フリーランス・ライターの充実感と葛藤
個人事業主、フリーランスという働き方は、自分である程度は仕事の量を調整できる。ただし、これは往々にして取捨選択&セーブするよりも、どんどん詰め込む方に走ってしまうのではないかと思う。
「私、忙しいぞ!」が充実感や達成感となり、自己肯定感となる。同時に、自己顕示の材料となる現実。
ライターとしての初期奮闘
ライターとしての仕事が回り始めた頃、私は乳幼児を育てていた。
仕事がピークだった頃、原宿に住み、息子を代官山の幼稚園に預け、娘を代々木の保育園に預けていた。
取材の後、ベビーカーを押して電車を乗り継ぎ、二人を順番に迎える日々。お迎え時間終了の10分前に着いたら、その10分がもったいなくて、保育園前の石垣の上にパソコンを置いて原稿を書いていた。
あの頃の私には、「忙しい」「走り回っている」→「活躍していますね」という、どこかの他人の価値観が乗り移っていた。
いや、それは言い訳で、私の心の奥底には確かに「仕事で自己価値を確かめたい自分」がいて、「ガツガツしたくない自分」と戦っていた。
ニューヨーク移住と転機
その後、夫の仕事の都合でニューヨークへ。
私は、ほぼすべての「企業仕事」を手放した。コロナ禍に突入する前、企業にとってライターは「対面で取材に来るべき」という時代。制作会社にとっては、「海外に行く=取材はお願いできませんね」という時代。
私は「積み上げた実績がゼロになる」と嘆きながら渡米した。
ニューヨークでは、ライター業はしばらく休業でも仕方ないと思っていたけれど、渡米後3ヶ月後には、私は自然の流れに乗るように、記事を書いてオンライン・メディアに掲載していた。
結果的に、一度仕事をリセットできたのは、よかったと思う。
公私ともに受け身の姿勢の私だけれど、その気になれば、「制作会社からの依頼を待って、指定された企業人を取材する」のではなく、「自分で取材相手を見つけて書く」ことが可能だと体感することができたので。
ちなみに、個人事業主の方々は、コロナ禍のzoomブームが始まる前からとても柔軟で、私の拠点がニューヨークに変わっても、日本から文章作成を依頼してくださり、私は世界の潮流より少し早く、オンライン取材の便利さを知った。
ニューヨークで、「意図せず仕事を手放してここにいる」という環境を言い訳に、私は生活の中心を遊びに置き、「オファーがあれば書く。気が向いた仕事だけする」スタイルに甘んじた。

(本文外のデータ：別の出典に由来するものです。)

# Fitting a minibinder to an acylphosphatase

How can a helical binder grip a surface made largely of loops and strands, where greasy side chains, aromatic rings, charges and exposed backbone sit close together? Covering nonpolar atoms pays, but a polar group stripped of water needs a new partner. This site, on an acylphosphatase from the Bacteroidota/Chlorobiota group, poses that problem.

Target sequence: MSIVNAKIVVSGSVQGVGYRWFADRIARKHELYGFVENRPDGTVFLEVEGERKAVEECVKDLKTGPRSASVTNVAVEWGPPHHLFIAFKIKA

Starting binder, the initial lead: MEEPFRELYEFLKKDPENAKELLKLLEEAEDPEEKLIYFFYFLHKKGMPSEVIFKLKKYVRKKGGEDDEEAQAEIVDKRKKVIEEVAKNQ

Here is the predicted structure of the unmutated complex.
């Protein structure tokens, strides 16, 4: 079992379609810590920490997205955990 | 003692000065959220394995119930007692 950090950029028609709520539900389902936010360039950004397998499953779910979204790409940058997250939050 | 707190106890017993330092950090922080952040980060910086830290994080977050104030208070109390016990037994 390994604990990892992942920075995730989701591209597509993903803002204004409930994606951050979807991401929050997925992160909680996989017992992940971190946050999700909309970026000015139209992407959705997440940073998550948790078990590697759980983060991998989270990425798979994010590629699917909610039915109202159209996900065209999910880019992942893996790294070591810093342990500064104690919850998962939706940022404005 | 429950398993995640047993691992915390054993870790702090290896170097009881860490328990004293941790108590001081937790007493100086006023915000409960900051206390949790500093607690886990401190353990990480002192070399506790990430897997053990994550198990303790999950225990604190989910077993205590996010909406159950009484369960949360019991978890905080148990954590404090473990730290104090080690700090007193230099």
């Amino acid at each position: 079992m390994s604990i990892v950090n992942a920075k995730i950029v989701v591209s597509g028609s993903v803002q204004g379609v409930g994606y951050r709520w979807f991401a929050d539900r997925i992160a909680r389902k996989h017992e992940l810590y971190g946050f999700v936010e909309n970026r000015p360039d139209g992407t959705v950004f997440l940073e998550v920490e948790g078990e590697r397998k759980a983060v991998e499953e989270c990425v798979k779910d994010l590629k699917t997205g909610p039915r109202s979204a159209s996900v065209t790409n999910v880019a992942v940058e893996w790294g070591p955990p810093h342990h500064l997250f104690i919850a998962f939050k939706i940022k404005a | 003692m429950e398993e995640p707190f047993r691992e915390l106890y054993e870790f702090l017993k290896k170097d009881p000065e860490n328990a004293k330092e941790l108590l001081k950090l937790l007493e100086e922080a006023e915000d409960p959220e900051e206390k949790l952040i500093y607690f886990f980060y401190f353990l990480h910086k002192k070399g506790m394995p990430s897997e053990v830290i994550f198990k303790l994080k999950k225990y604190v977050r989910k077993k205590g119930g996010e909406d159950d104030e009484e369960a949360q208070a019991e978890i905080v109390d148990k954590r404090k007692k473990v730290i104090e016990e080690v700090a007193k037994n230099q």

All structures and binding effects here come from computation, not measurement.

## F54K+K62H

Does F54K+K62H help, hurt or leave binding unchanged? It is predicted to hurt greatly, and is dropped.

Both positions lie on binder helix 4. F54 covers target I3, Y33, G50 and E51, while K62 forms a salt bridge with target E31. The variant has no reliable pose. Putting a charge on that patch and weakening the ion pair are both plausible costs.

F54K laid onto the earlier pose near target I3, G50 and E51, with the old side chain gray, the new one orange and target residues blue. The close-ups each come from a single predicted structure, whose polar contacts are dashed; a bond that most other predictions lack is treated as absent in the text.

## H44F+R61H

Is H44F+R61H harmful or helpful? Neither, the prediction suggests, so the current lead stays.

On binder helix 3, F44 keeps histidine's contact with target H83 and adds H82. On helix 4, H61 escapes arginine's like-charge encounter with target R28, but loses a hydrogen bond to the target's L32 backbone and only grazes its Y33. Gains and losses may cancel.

その心地よさを満喫した状態で、駆け出しの頃の働き方を振り返ると、「優雅じゃなかったな」と思う。
とはいえ、あの頃の私には、必要な働き方だったし、だからこそ今があるのだけれど、死ぬまで続ける働き方ではなかった。そういう意味で、前述のように、結果的に一度仕事をリセットできたのは、よかったと思う。
オンライン時代の仕事スタイル
そして世界は変わり、今はオンラインでの打ち合わせ、取材も浸透して、同じアウトプット量であっても、それに伴い走り回ることが6割ほど減った感覚がある。
一方で、ベッドに入っている時間以外は稼働。23時ごろから打ち合わせを始め、気づいたら日付をまたいでいた、ということもあるけれど、これは、日中の時間を余裕をもって優雅に過ごすため。先方もフリーランスの場合、「夜の方が助かる」という方が多い。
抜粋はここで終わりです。